++++ Data for review ++++

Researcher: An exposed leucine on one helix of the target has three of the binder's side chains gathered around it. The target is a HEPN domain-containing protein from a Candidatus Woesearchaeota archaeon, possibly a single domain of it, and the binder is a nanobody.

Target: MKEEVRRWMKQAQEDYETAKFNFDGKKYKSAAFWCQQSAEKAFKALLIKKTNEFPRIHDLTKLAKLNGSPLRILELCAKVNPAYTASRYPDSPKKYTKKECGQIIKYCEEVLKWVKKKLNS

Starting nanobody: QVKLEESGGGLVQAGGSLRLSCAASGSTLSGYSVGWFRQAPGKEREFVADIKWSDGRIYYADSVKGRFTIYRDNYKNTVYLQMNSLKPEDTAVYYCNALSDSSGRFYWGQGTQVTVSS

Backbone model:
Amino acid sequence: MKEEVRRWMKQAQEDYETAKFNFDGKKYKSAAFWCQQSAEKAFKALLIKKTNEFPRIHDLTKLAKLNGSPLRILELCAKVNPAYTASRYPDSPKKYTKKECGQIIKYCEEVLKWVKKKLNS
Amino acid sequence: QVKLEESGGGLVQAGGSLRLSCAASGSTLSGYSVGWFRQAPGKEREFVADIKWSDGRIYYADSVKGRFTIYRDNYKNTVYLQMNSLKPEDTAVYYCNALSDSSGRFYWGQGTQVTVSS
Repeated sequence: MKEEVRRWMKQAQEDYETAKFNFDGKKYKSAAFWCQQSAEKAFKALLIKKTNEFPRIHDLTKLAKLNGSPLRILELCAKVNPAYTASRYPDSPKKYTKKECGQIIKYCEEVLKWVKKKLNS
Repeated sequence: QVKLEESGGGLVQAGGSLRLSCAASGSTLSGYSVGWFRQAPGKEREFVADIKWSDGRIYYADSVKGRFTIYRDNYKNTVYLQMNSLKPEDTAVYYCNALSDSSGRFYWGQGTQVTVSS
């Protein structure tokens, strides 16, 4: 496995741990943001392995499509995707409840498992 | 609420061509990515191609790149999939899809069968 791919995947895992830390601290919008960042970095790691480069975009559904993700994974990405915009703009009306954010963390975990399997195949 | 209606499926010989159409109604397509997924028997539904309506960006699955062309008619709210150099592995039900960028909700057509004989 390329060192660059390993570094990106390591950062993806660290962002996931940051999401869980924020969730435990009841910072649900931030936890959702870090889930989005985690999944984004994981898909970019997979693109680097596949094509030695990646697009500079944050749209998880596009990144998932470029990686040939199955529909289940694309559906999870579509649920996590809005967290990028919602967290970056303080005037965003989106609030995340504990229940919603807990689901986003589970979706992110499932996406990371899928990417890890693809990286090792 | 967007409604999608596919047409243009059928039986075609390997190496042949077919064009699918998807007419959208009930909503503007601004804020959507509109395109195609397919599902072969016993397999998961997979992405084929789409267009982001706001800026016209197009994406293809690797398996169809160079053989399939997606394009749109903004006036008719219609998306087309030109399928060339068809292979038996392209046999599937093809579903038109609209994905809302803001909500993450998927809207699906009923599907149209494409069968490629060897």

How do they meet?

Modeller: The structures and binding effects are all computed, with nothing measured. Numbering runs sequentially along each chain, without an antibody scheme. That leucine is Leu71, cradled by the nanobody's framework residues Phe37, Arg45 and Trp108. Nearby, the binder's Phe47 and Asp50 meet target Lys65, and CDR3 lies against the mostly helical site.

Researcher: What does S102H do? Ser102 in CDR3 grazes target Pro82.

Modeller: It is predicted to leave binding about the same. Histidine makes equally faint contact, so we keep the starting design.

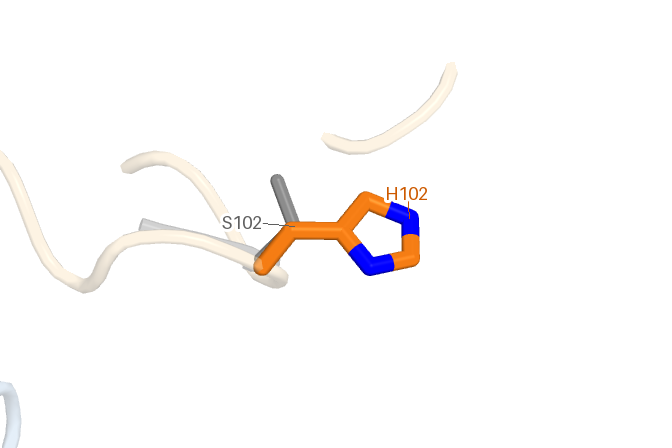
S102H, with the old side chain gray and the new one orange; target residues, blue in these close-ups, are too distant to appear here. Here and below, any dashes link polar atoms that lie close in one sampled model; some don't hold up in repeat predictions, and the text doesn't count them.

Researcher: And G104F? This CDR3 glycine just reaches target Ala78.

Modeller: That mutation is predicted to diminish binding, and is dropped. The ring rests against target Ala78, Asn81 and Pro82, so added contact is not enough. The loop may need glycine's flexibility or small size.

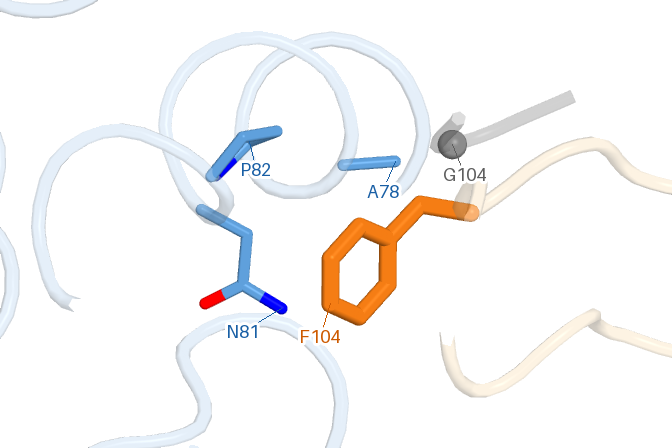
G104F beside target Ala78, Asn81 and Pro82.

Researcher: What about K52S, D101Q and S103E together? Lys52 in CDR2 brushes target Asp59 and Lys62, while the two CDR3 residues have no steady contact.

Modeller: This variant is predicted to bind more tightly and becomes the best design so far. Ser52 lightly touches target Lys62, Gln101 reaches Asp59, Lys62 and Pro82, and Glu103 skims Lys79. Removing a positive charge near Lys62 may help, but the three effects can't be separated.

++++
++++ Data for review ++++

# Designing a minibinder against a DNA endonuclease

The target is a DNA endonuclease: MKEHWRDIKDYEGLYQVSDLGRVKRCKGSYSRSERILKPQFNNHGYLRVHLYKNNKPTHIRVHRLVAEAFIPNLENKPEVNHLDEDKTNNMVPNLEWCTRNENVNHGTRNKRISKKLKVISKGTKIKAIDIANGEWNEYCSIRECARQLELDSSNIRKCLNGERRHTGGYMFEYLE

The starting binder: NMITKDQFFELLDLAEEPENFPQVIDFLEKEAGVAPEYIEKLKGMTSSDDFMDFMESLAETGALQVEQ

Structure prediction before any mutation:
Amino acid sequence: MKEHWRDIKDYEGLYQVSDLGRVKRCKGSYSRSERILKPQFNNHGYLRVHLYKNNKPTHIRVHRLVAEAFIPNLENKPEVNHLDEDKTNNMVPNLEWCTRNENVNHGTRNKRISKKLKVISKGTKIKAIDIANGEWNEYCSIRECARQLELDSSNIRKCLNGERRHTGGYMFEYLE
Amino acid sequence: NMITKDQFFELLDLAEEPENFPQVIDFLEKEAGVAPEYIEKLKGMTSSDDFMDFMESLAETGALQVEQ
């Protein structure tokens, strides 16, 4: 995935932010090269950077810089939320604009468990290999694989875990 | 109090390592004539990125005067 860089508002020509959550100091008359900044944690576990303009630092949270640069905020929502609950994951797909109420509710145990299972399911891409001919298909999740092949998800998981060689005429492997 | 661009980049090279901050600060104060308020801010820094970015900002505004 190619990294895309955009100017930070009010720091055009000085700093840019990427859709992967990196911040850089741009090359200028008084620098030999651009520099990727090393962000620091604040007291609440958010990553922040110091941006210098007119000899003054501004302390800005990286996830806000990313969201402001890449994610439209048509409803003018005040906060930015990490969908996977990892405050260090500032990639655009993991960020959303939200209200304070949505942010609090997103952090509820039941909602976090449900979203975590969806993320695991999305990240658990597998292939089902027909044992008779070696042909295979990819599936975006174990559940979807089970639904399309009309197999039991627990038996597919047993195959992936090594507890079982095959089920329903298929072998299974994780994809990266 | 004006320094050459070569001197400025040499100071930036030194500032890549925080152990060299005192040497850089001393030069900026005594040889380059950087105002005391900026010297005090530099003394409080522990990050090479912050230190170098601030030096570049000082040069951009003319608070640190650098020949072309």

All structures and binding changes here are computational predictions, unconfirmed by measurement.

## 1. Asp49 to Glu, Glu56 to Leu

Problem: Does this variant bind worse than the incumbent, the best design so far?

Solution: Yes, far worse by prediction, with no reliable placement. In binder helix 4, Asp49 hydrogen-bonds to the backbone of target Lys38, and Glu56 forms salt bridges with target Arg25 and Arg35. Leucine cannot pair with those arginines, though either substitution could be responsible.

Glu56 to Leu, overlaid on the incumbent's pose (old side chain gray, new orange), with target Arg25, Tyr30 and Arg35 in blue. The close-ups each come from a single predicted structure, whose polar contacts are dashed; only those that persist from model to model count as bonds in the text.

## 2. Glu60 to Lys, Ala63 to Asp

++++

Which lines of the data include "about"? Copy each of them.

▸ Completed exercise
Modeller: It is predicted to leave binding about the same. Histidine makes equally faint contact, so we keep the starting design.
Researcher: What about K52S, D101Q and S103E together? Lys52 in CDR2 brushes target Asp59 and Lys62, while the two CDR3 residues have no steady contact.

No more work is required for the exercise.